Toxicity In Chambers

There are aspects of treatment chambers that appear to render high oxygen pressures more tolerable for patients.

- Chambers are warmer and oxygen is better tolerated.
- Exercise is eliminated. Arterial carbon dioxide is reduced and does not act as a vasodilator in the brain. Brain tissues thus “sees” less oxygen.


Dr Deco :doctor:
 
All this information was very interesting, however when I read it I feel that someone might get the impression that maintaining 20 feet while deco on 100% is really not THAT critical.

My personal feeling is that I do NOT want to be below 18-20 feet on 100% and I always have a SMB or a weighted rope or some other means to allow me to maintain my depth should I be distracted. I don't want to be doing a drifting deco and simply watching a depth guage without a physical, tactile barrier to help me avoid sinking.
 
Ok, this may be obvious, but I don't know the answer and I'm asking. Call me stupid if you must.

When doing decompression, I use 100% at 20' and above. I've been taught and told numerous times that breathing pure 02 deeper than 20' is a death sentence. SO, how do they get away with giving someone in a recompression chamber 100% at chamber depths of 66' ?

Thanks,

Dave.

I've been to lectures from people who run chambers and an MD who specializes in this. Simple answer. The reason divers die is downing when the high O2 causes convoltions and loss of concieness. It is not the O2 that kills them, it's the water. In a chamber an O2 hit is not so much of a problem it it happenthereis plenty of time to turn down the O2.

O2 is dangerous underwater because there is no warnning. One minute you are OK the next not OK so they teach us to keep a very wide saftey margin
 
Hello Readers:

snip....

Toxicity In Chambers

There are aspects of treatment chambers that appear to render high oxygen pressures more tolerable for patients.

- Chambers are warmer and oxygen is better tolerated.
- Exercise is eliminated. Arterial carbon dioxide is reduced and does not act as a vasodilator in the brain. Brain tissues thus “sees” less oxygen.


Dr Deco :doctor:

Plus *some* chamber operators were known to get a sleepy diver's attention by "ringing the chamber bell" with a small brass hammer. Wouldn’t want him to miss the onset of tunnel vision, twitching etc….
 
During a chamber dive we got to talk to the hyperbaric consultant and asked similar things.

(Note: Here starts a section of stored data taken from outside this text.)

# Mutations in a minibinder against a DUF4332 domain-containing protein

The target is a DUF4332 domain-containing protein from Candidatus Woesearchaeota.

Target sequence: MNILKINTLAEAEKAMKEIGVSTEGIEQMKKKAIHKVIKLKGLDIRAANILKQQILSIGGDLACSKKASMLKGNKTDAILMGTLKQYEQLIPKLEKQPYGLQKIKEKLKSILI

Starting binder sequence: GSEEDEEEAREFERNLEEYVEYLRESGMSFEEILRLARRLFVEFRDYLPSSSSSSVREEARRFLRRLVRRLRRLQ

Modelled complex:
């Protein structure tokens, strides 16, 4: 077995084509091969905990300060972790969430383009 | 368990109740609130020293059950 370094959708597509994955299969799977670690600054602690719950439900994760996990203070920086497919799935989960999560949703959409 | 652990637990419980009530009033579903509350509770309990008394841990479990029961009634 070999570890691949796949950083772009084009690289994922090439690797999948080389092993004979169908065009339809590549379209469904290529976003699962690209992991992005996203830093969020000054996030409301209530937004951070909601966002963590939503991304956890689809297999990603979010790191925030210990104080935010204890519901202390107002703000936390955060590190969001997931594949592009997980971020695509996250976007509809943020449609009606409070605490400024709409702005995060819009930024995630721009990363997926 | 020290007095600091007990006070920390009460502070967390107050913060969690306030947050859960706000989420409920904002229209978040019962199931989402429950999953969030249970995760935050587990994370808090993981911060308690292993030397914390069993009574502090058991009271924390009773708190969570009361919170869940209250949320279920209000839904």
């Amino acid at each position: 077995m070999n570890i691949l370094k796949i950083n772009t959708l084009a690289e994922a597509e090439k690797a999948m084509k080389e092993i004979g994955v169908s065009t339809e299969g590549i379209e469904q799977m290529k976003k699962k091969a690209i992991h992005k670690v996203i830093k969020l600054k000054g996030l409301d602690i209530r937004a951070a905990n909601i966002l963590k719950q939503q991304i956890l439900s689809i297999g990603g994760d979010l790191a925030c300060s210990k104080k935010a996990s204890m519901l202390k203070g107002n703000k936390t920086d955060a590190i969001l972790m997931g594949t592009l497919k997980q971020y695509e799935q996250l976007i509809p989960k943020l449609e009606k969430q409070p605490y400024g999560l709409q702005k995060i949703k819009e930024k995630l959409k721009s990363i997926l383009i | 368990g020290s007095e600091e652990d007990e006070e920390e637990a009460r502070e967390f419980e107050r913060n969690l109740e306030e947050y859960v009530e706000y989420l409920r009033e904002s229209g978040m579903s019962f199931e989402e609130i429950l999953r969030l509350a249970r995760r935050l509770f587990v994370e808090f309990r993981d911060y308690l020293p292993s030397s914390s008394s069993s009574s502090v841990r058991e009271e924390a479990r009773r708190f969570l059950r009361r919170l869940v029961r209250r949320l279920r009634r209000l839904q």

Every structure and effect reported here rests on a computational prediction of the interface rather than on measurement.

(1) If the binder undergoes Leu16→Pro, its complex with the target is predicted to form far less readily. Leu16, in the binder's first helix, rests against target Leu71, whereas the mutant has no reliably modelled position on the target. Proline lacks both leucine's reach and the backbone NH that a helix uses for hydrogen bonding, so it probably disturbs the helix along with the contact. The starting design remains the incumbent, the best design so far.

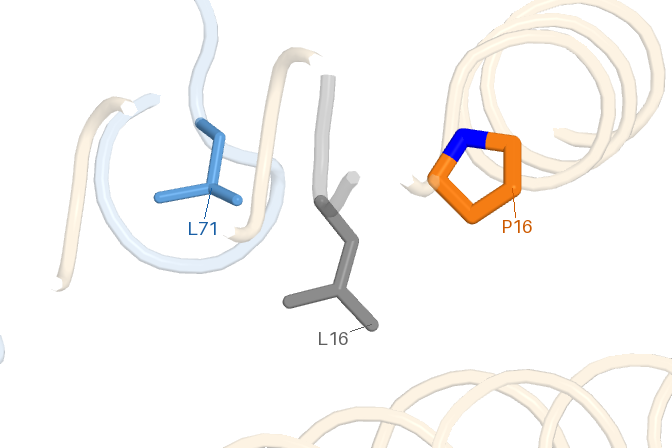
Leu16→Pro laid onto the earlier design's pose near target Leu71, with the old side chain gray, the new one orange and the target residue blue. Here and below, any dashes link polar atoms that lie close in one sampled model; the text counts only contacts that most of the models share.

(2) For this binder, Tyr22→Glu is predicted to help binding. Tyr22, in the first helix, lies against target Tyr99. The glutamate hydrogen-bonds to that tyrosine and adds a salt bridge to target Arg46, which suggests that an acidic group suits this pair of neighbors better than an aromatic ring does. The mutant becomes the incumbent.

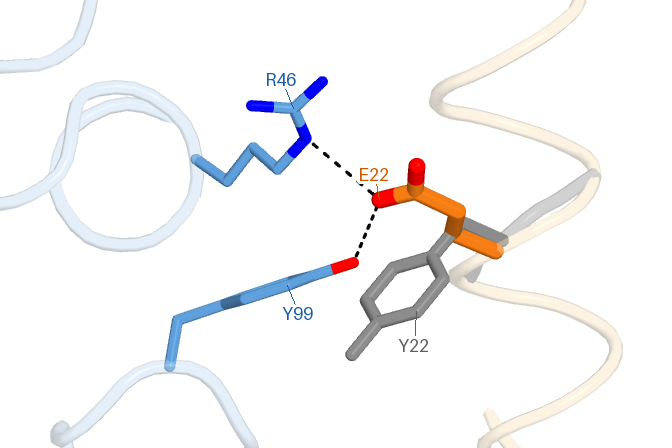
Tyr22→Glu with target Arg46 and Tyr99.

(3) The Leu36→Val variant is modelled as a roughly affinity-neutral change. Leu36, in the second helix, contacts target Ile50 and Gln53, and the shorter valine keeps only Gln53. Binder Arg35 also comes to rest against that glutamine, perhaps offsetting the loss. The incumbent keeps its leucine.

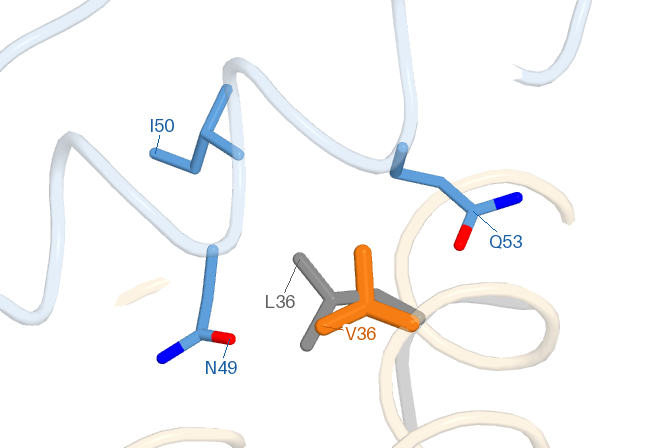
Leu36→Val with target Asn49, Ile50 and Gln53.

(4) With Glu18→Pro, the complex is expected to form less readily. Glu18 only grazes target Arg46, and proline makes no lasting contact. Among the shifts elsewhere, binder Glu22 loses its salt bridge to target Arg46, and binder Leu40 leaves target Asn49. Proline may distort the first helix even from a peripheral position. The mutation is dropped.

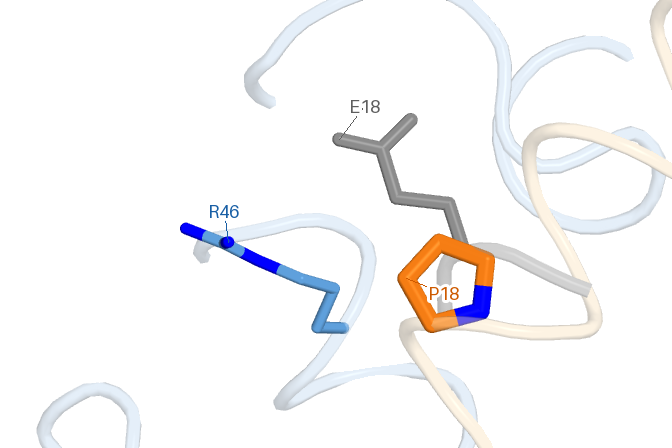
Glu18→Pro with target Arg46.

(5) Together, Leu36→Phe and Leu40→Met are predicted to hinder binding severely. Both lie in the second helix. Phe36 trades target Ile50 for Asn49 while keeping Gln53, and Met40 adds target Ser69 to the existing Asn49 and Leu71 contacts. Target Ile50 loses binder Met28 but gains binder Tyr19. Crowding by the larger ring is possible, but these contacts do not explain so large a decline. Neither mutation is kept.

He said routinely people were put at ppO2 of 2.1 or so in the chamber and he'd not yet in his career seen a convulsion.
However the reason 1.6 is chosen for underwater is due to cold, more exertion and as others have said, if they DO oxtox in a chamber its really not a serious problem and they'd just come off the O2. Also peoples tolerance varies so underwater partial pressures are chosen to err on the very conservative side to be "safe" for just about all members of the group not just most.

One of our group actually asked could he test a 2.0 or higher in the chamber just to see if he had issues or not but was told no.

That is quite a buggy post, eh?
 
Excellent question and answers. Thanks.